=== INFORMATION PROVIDED ===

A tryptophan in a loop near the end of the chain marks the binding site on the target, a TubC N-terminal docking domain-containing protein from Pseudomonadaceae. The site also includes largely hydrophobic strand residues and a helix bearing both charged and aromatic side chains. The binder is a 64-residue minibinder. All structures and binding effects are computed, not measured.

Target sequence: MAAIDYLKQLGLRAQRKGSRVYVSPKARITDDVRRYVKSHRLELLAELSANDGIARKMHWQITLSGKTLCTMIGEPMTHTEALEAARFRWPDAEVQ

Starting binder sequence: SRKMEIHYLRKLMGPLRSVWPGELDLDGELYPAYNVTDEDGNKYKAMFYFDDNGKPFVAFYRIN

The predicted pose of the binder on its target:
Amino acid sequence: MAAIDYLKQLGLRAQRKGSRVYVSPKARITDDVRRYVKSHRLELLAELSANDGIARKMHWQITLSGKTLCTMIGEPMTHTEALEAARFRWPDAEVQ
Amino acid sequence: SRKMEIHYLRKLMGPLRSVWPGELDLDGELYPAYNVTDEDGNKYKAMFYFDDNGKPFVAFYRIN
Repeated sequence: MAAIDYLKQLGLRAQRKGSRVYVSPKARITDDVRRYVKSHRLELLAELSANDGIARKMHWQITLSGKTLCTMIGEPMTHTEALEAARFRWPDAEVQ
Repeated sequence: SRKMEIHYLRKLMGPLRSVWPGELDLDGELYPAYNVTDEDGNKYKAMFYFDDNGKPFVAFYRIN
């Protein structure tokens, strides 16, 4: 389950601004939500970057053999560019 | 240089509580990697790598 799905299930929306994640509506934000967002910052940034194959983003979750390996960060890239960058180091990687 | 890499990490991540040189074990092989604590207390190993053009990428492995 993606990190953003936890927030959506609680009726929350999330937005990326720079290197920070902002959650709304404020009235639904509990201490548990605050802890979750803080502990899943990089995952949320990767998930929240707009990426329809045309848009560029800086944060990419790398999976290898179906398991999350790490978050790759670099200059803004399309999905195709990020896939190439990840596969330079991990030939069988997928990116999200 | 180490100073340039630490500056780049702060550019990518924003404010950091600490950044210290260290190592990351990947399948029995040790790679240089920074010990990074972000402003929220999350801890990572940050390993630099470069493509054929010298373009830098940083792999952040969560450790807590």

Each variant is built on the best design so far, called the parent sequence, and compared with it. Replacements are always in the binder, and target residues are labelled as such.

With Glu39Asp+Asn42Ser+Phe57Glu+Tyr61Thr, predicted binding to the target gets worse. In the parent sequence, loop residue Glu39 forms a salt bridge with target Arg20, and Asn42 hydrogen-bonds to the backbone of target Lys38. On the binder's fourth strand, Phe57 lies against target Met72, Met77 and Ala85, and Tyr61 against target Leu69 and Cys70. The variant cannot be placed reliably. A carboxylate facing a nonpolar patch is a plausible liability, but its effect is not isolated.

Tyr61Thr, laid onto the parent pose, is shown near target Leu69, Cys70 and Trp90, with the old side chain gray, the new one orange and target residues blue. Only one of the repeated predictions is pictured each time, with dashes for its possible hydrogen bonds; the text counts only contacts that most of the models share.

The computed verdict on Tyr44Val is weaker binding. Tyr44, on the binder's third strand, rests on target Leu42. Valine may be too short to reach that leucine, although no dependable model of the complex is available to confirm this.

===
=== INFORMATION PROVIDED ===

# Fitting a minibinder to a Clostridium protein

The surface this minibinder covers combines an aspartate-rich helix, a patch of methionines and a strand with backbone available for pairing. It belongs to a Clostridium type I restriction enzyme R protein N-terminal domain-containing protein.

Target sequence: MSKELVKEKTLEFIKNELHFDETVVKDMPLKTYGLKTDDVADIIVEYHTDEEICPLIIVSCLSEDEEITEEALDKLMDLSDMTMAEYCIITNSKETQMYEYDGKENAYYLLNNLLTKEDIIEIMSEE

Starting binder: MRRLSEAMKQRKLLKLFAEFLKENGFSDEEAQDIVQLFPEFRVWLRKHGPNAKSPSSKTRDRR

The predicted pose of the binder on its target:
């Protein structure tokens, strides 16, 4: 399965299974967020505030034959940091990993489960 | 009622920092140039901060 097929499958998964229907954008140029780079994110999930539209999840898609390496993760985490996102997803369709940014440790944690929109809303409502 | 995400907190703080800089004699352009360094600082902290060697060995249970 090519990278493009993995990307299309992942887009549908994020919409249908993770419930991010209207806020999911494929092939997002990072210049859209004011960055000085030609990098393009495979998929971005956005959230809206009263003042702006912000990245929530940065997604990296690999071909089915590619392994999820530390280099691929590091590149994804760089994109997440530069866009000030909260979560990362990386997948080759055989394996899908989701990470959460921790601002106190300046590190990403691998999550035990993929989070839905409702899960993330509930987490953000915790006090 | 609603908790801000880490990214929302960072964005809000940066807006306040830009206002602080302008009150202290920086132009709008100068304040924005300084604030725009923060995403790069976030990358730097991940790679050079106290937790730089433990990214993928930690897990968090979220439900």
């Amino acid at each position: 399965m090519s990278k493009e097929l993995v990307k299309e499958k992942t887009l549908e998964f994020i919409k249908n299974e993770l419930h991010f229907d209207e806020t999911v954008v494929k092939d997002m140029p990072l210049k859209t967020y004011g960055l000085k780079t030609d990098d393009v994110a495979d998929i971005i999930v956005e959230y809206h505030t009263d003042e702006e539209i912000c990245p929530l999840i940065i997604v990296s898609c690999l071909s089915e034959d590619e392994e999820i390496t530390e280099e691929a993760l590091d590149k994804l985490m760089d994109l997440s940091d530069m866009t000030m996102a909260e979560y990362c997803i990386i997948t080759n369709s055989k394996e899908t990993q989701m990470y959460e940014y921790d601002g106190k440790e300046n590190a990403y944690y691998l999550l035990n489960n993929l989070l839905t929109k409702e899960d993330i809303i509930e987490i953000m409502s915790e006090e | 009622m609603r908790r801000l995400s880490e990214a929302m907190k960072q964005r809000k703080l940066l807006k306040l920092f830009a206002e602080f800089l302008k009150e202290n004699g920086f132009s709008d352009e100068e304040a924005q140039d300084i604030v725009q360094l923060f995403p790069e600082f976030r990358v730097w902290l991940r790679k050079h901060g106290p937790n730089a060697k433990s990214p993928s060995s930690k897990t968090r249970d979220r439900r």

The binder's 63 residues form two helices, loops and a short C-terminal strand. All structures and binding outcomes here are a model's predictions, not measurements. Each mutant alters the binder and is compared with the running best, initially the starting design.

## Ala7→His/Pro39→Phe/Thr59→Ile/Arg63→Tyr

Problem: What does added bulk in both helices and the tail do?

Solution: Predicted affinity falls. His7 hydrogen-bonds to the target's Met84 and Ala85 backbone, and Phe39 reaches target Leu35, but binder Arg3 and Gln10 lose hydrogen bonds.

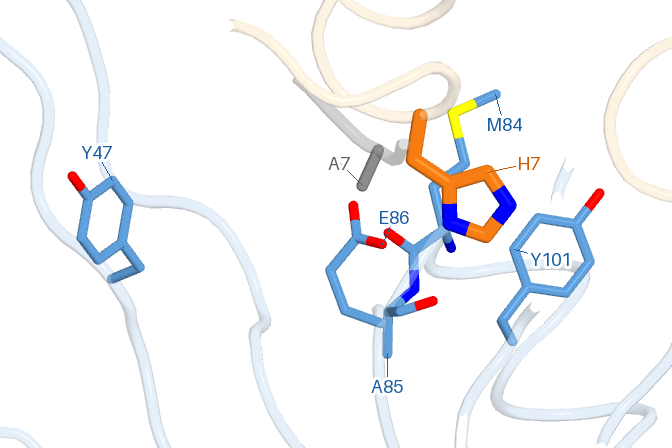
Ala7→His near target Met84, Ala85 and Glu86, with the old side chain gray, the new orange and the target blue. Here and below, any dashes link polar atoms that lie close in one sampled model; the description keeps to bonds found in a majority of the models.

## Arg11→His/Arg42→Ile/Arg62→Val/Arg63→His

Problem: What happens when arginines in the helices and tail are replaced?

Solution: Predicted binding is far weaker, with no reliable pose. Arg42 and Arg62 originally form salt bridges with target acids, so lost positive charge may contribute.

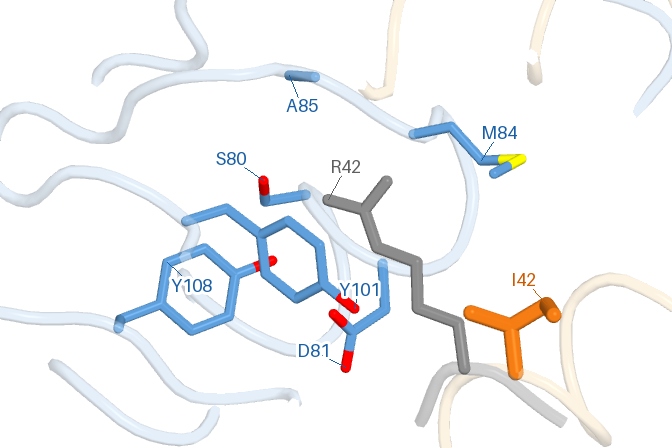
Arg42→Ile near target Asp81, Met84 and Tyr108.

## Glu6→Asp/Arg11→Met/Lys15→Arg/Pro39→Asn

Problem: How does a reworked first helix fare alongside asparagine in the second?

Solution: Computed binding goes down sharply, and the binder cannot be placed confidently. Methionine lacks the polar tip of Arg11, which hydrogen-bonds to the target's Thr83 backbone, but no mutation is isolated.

===

(DESCRIPTION OF THE TASK) Without the pictures, set down the lines above from the line with "Solution: Predicted affinity" up to and including the line with "Problem: What happens" exactly as they stand.

(WRITTEN ANSWER)
Solution: Predicted affinity falls. His7 hydrogen-bonds to the target's Met84 and Ala85 backbone, and Phe39 reaches target Leu35, but binder Arg3 and Gln10 lose hydrogen bonds.

Ala7→His near target Met84, Ala85 and Glu86, with the old side chain gray, the new orange and the target blue. Here and below, any dashes link polar atoms that lie close in one sampled model; the description keeps to bonds found in a majority of the models.

## Arg11→His/Arg42→Ile/Arg62→Val/Arg63→His

Problem: What happens when arginines in the helices and tail are replaced?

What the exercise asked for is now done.